Data records
===============

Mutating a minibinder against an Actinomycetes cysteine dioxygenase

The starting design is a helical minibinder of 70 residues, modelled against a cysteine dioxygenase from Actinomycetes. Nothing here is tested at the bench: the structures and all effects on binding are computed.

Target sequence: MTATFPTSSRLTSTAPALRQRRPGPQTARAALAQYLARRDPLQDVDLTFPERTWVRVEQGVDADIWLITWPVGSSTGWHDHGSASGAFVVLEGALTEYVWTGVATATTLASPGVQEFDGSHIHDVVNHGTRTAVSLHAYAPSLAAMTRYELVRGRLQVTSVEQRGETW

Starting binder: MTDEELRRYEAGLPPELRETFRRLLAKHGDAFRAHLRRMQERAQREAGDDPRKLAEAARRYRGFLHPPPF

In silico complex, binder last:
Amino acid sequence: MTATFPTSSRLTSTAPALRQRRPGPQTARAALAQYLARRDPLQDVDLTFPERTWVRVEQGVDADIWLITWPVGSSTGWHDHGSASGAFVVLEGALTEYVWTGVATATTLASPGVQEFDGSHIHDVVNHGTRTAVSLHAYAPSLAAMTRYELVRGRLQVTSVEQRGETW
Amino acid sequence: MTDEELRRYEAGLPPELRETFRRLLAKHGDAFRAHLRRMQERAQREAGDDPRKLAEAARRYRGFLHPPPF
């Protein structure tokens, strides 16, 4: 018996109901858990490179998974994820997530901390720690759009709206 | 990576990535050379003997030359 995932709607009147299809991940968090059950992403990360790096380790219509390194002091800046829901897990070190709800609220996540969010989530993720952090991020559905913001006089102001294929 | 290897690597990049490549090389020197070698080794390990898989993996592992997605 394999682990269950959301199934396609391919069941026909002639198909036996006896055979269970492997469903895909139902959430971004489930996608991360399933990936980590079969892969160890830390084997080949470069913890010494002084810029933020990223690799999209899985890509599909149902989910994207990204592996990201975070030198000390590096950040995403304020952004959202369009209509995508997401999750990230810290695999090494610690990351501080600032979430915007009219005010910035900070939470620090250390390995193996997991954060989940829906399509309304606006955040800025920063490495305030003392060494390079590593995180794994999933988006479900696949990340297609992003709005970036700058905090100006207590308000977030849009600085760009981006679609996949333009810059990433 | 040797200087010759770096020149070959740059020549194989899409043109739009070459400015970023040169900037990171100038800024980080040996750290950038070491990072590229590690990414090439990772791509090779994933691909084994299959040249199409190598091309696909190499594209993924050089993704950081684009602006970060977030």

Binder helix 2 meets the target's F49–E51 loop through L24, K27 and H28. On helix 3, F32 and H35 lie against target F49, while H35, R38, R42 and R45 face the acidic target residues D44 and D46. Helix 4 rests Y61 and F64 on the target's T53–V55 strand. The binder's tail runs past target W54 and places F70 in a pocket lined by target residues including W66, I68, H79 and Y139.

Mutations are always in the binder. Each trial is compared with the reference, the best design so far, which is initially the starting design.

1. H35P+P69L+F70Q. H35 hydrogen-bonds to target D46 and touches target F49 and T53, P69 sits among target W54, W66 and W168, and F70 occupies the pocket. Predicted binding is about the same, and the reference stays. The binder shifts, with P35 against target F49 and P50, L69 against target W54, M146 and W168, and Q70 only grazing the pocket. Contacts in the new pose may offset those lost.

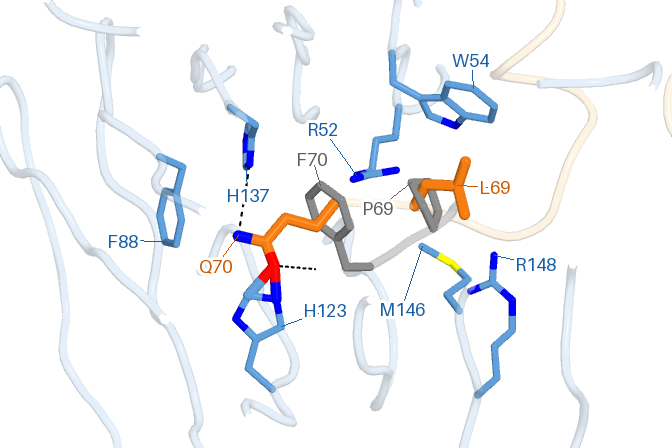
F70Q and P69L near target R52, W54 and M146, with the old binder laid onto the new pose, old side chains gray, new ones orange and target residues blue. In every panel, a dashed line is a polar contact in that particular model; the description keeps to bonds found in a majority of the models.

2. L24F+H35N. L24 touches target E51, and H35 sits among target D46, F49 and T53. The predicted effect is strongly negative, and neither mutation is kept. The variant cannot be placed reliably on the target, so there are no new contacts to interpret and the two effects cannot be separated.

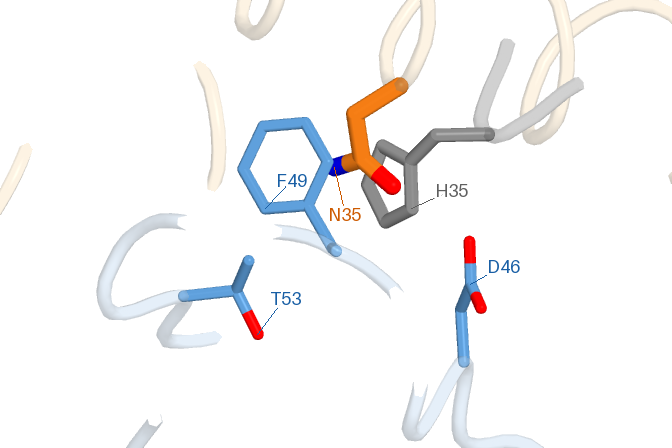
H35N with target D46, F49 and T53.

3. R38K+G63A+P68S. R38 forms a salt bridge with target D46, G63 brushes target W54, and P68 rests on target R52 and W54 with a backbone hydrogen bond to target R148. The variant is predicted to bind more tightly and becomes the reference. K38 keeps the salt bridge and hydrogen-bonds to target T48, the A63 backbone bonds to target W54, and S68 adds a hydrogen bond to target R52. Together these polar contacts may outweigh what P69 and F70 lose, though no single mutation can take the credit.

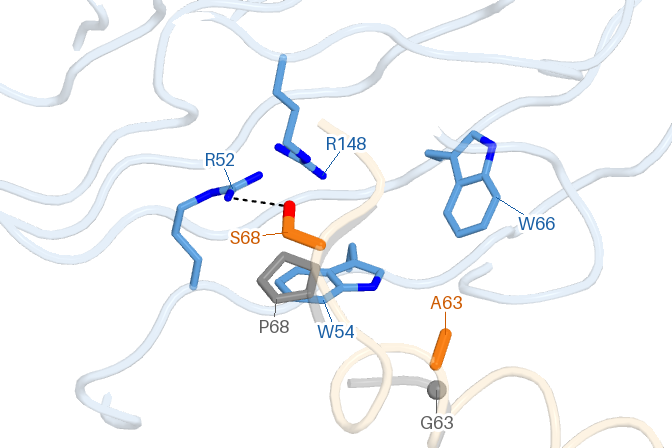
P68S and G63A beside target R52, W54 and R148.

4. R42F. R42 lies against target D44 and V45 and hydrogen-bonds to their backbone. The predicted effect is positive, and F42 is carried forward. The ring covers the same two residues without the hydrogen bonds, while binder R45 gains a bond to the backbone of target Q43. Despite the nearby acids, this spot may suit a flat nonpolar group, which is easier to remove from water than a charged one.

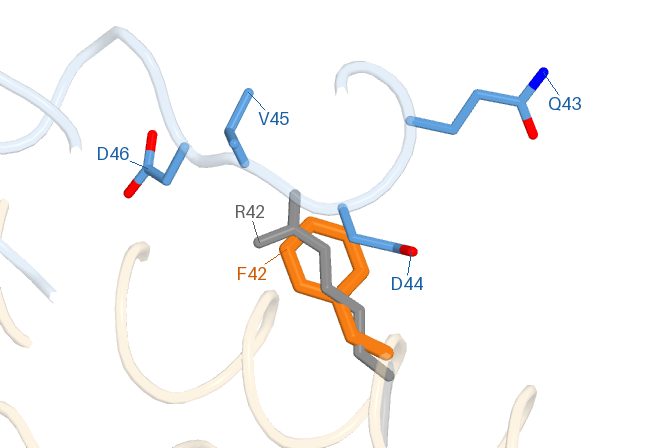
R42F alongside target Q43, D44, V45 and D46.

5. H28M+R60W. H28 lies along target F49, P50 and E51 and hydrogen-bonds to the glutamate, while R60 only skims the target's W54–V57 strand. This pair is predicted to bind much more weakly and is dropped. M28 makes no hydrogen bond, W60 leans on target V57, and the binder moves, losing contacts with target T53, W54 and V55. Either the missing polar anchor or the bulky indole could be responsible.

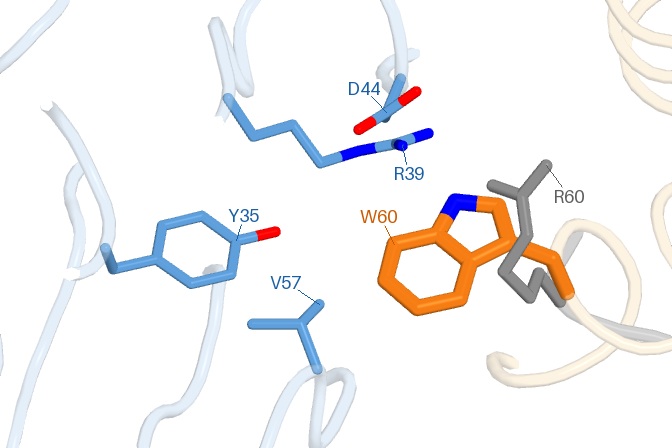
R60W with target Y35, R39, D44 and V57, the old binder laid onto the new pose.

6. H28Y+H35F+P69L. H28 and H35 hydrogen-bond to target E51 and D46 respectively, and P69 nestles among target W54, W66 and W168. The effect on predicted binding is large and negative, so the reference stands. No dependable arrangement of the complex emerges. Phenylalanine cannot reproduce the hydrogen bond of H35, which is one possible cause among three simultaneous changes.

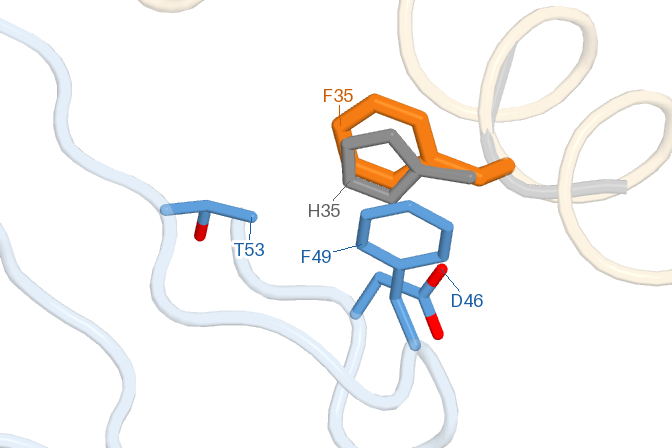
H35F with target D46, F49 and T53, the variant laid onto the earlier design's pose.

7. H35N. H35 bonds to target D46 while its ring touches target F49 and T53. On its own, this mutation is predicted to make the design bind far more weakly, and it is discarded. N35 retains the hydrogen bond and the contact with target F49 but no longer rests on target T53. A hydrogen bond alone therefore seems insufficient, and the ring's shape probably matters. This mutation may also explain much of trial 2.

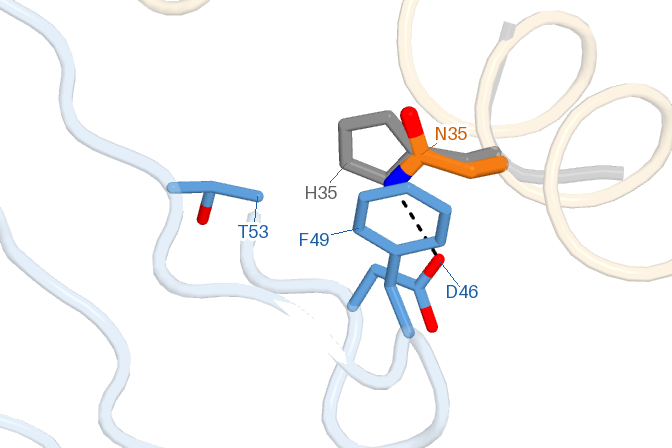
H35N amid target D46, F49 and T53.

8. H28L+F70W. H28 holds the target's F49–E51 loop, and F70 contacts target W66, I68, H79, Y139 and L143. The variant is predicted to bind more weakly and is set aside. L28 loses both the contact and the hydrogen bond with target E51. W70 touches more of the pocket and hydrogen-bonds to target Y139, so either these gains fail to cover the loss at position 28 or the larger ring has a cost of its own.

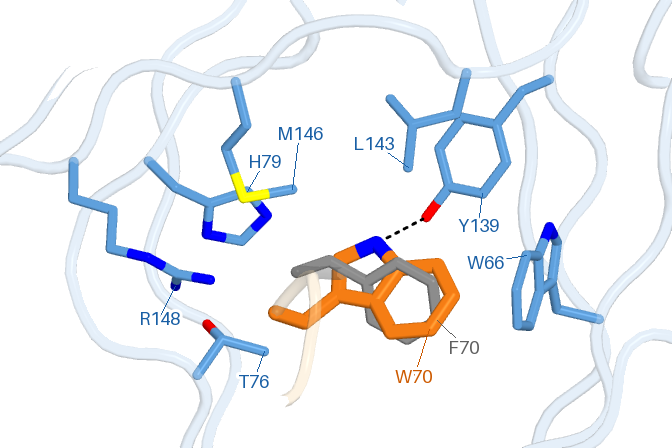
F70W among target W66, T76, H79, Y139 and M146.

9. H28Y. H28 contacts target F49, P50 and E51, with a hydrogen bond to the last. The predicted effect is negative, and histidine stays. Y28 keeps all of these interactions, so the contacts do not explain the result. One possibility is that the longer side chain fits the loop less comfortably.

===============

_What needs to be done_:
After locating the line containing "3. R38K+G63A+P68S. R38" in the entries above, return it and every line after it exactly, ending at the line containing "P68S and G63A", without pictures.

_Task result_:
3. R38K+G63A+P68S. R38 forms a salt bridge with target D46, G63 brushes target W54, and P68 rests on target R52 and W54 with a backbone hydrogen bond to target R148. The variant is predicted to bind more tightly and becomes the reference. K38 keeps the salt bridge and hydrogen-bonds to target T48, the A63 backbone bonds to target W54, and S68 adds a hydrogen bond to target R52. Together these polar contacts may outweigh what P69 and F70 lose, though no single mutation can take the credit.

P68S and G63A beside target R52, W54 and R148.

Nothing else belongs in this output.